Many self-insured employers provide inadequate infertility treatment coverage. But employees can be a catalyst for change. For example, an infertility patient employed by a large self-insured manufacturing company in the Midwest wrote to her third-party administrator and requested her current infertility benefits. When the administrator informed the patient in writing that her plan did not reimburse for fertility treatment, the patient approached her Human Resources Department and asked for an exception to her denial. Human Resources contacted the infertility clinic’s financial counselor and discussed adding an infertility benefit to the company’s current coverage. As a result of a meeting between the infertility patient’s employer and representatives of the infertility center to discuss potential benefits, the employer added a $25,000 infertility diagnosis and treatment benefit for 6,000 employees nationwide to become effective the following year. The Human Resources manager commented during the meeting that adding an infertility benefit that includes assisted reproductive technologies is "pro-family and the right thing to do for our employees."
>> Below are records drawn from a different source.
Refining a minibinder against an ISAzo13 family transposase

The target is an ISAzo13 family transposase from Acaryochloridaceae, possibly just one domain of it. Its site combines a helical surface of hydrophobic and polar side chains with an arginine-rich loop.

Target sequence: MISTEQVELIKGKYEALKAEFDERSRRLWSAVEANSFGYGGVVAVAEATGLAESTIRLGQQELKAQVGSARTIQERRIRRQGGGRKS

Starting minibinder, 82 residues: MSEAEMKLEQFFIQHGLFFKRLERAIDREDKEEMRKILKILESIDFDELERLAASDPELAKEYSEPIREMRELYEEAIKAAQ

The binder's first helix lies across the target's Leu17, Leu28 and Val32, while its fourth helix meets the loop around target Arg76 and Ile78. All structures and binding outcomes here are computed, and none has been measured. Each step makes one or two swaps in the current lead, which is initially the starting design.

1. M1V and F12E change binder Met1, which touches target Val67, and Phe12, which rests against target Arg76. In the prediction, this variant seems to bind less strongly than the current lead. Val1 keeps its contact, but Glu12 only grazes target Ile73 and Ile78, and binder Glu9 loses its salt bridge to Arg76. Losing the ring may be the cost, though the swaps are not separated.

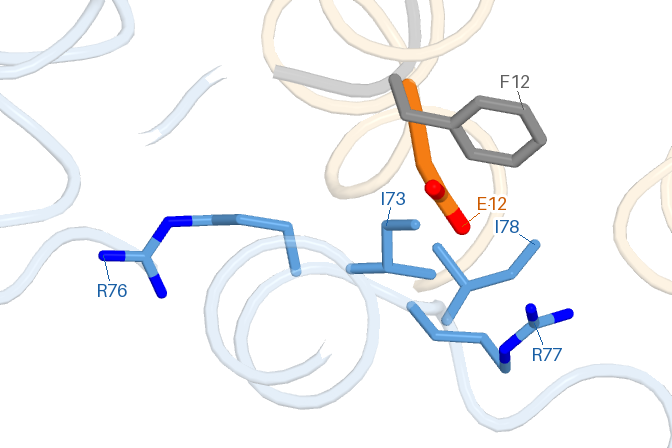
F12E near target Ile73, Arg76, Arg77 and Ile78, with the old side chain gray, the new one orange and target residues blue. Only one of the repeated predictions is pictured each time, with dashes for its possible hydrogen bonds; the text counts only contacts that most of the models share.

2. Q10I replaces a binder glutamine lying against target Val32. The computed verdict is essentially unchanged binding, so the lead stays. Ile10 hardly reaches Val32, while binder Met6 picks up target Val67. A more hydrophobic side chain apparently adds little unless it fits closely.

Employees and self-insured groups partnering with medical providers can increase benefits and contain costs. Employees can help their self-insured employers see how changes to their current benefits can better serve everyone.
Many traditional insurance companies reimburse for unlimited infertility diagnosis and tubal surgery but do not reimburse for assisted reproductive technology procedures because they assume that paying for these procedures will increase overall costs.
But traditional insurance carriers can limit their financial liability and increase subscriber benefits by providing a limited diagnosis and treatment benefit that includes assisted reproductive technology procedures. For example, in 1988 an infertility center approached a large traditional insurance carrier in the Midwest. As partners, they created a $15,000 infertility diagnosis and treatment benefit that included assisted reproductive technology procedures. They based the benefit on proper coding and a willingness between the infertility center and the insurance carrier to work together. The insurance carrier recognized that a limited benefit would limit their financial liability. They also discovered that they could offer the new benefit with no rate increase in premiums. In other words, subscribers received assisted reproductive technology benefits at no additional cost. The insurance carrier commented that they were interested in stopping patients from having numerous and ineffective tubal surgeries. They continue to offer this benefit to over 1 million subscribers today.
There is still over $4,000 we are still paying for, but I got on a payment plan through the doctors office. Good luck and feel free to email me if you have any questions.
The question you want to ask them should be:
"Through no fault of my own I have a medical disease that doesn’t allow me to have children. There is medical advancements that would allow me this opportunity and you (employer/insurer) have determined what is best for me by eliminating the ability to cover for these procedures. Even though I am paying for my co-workers to have children, smoke, etc." Educate on the diagnosis and procedures does not break the bank for the employer/insurer.